Cultivation is not the only area of California’s cannabis industry where the state is struggling to combat the black market and the semilegal gray market. Regulators in March warned 900 retailers to stop operating without a license. Permits can be prohibitive, more than $70,000 for some stores, and there are several layers of taxes on pot.

Retailers must pay a 15 percent state excise tax on cannabis sales, as well as local tax — on top of the minimum 7.25 percent state sales tax. For small retailers, those costs can be prohibitive for getting off the ground — or remaining in the regulated market.

A primary facilitator of the retail and delivery gray market, at least to state and local enforcement agencies, is a company called Weedmaps, which offers online reviews and product listings by area businesses. Weedmaps has allowed unlicensed cannabis businesses to advertise on its site.

The state Bureau of Cannabis Control, along with the city of Sacramento, sent cease-and-desist letters this year ordering the company to remove listings of unlicensed cannabis businesses. Earlier this year, Weedmaps listed about 200 cannabis delivery businesses in the Sacramento area. Fewer than 10 were registered with the state.

Weedmaps says that excessive permitting fees, high taxes and local restrictions on cannabis are creating unfair barriers to entry to the legal market for owners of small cannabis businesses.

“Weedmaps is operating in good faith, and we want to do what’s right to ensure that the will of California voters is realized,” said Weedmaps spokesman Carl Fillichio in an emailed statement. “We also want to help make sure that people have access to cannabis, good sustainable jobs are created, and communities gain much-needed revenue.”
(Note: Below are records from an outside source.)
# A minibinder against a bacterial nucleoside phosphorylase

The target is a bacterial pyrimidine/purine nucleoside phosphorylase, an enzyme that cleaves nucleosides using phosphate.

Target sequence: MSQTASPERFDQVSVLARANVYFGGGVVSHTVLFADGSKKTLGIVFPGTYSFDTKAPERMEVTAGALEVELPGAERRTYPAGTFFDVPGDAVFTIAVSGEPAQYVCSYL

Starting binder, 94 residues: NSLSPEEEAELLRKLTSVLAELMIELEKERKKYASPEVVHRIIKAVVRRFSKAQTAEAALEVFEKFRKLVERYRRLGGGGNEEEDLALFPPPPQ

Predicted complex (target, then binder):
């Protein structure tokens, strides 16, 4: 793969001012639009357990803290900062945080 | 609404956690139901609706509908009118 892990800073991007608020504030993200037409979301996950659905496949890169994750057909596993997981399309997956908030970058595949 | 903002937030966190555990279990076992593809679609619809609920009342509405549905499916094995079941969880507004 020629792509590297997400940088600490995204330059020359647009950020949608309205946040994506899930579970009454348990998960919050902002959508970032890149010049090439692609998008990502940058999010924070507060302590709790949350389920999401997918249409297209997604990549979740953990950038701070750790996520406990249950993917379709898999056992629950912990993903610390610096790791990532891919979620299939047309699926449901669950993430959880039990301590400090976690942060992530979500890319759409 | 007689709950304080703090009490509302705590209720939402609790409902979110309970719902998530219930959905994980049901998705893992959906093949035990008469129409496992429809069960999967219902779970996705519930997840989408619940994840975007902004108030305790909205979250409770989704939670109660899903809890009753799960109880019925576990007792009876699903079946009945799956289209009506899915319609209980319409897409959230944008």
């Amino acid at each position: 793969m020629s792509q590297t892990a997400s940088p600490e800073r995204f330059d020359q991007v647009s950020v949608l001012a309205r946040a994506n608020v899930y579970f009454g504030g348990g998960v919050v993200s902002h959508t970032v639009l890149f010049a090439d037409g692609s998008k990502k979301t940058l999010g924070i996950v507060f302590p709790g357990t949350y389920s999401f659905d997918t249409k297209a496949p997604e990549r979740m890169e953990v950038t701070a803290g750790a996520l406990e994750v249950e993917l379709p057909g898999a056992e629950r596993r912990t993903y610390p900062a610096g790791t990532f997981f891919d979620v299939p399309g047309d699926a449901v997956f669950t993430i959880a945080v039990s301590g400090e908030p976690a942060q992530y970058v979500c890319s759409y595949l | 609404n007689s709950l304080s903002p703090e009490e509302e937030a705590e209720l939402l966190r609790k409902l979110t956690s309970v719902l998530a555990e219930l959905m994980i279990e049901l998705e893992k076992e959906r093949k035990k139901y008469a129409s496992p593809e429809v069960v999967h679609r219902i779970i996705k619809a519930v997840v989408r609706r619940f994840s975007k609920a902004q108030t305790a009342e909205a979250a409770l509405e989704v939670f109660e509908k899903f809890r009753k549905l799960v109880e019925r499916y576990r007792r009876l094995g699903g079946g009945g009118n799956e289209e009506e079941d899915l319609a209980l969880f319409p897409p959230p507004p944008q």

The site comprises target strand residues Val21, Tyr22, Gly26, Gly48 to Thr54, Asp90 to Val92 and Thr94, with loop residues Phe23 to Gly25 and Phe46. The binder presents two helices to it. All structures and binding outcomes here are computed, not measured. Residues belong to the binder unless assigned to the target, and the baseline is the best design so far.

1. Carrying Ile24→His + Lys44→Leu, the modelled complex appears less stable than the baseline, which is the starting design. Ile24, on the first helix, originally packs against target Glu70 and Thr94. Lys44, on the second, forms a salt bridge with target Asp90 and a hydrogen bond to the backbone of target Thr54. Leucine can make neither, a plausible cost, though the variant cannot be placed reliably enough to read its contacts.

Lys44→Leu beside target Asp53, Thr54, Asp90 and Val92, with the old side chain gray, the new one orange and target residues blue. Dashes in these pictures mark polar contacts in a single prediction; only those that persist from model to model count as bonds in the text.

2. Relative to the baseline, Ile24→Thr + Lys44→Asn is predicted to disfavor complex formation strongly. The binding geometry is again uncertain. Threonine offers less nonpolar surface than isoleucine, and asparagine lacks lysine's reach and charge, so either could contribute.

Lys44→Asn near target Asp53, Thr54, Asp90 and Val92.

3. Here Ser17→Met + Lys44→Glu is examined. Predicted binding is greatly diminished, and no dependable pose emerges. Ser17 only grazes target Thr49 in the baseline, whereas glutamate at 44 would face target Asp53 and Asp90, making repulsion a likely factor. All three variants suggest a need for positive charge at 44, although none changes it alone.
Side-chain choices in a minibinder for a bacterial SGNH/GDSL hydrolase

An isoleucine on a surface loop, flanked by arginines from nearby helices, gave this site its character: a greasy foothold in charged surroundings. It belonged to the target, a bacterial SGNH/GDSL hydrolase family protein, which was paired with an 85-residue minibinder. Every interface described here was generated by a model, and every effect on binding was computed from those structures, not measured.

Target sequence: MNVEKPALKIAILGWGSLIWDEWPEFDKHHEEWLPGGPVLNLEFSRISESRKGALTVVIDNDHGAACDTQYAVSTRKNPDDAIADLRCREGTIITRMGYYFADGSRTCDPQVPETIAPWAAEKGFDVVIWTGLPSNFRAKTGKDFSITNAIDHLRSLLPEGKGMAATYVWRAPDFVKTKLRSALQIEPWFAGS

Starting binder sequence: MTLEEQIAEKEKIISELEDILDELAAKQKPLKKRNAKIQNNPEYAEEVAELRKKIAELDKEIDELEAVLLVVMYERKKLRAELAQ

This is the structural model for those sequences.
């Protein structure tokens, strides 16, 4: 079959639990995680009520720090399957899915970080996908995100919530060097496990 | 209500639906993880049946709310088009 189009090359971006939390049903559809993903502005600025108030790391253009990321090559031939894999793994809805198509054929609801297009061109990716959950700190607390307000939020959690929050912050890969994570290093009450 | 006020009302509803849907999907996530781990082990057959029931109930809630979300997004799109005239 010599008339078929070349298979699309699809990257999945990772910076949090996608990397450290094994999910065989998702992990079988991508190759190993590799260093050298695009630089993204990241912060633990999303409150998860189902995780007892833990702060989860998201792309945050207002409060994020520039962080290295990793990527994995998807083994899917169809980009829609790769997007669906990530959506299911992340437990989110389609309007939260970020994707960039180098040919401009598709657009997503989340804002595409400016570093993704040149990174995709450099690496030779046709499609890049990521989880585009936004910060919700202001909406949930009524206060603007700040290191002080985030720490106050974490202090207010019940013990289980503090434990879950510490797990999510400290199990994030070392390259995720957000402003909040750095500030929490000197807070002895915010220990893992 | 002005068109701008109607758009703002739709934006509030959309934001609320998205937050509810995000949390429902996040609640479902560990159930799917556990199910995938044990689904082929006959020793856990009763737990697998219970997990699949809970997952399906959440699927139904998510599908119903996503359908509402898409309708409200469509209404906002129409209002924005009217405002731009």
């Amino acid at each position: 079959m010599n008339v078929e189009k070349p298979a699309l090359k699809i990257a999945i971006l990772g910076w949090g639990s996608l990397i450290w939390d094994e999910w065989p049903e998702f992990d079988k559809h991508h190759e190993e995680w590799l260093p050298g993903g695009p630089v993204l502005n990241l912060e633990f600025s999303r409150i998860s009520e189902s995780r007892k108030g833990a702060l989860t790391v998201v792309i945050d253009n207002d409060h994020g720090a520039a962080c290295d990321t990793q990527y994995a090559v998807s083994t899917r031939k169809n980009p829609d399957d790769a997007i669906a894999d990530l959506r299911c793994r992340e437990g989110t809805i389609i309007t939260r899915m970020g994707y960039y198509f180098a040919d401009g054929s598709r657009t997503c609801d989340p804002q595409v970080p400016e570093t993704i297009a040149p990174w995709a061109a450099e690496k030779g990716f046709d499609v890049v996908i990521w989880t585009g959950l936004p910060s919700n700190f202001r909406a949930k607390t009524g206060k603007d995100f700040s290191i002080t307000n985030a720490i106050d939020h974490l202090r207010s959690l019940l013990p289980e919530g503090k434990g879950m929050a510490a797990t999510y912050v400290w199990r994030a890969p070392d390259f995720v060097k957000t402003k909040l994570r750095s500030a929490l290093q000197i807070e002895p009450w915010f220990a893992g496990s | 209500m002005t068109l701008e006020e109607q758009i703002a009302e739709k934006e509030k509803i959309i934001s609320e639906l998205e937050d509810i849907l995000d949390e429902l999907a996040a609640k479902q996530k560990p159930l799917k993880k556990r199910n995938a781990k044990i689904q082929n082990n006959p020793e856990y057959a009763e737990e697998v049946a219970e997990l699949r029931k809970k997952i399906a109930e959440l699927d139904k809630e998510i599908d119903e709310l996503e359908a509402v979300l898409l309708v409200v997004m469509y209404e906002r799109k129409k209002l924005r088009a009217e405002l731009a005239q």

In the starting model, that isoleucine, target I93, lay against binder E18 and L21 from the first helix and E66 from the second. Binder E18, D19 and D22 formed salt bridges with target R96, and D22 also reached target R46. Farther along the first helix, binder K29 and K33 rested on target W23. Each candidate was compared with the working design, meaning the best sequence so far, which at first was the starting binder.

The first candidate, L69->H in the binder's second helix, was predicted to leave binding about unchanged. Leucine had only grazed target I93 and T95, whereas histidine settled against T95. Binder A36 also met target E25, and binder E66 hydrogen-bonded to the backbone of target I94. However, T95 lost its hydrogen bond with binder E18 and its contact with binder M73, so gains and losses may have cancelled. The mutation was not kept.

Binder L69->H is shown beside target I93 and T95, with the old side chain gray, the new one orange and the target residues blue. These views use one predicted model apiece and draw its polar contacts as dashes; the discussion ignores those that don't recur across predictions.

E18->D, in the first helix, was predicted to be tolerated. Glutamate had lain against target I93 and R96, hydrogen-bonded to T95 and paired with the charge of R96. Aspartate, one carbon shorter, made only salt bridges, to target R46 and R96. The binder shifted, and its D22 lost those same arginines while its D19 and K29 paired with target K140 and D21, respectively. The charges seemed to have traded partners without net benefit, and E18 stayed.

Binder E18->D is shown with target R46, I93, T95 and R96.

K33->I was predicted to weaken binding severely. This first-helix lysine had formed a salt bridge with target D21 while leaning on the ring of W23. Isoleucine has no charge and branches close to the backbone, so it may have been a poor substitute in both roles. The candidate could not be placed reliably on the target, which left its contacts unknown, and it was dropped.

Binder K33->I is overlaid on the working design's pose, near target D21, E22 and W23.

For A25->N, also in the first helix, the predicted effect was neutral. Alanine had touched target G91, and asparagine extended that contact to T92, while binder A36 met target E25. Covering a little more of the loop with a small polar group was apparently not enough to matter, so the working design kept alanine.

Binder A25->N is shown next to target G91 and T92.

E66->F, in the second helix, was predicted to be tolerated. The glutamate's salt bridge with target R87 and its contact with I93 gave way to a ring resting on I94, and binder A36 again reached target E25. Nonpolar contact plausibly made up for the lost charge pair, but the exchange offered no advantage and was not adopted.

California Gov. Jerry Brown, a Democrat, and state lawmakers appear to be at an impasse over how to fund enforcement of the illicit cannabis market — but Oakland’s Bonta thinks that enforcement is essential for preserving the regulated market.

“It can’t just be a business decision to stay out of the black market. There needs to be some enforcement,” Bonta said. “It’s not fair to those businesses that are following the rules. We can’t let them undercut the businesses that are in the regulated market and following the rules.”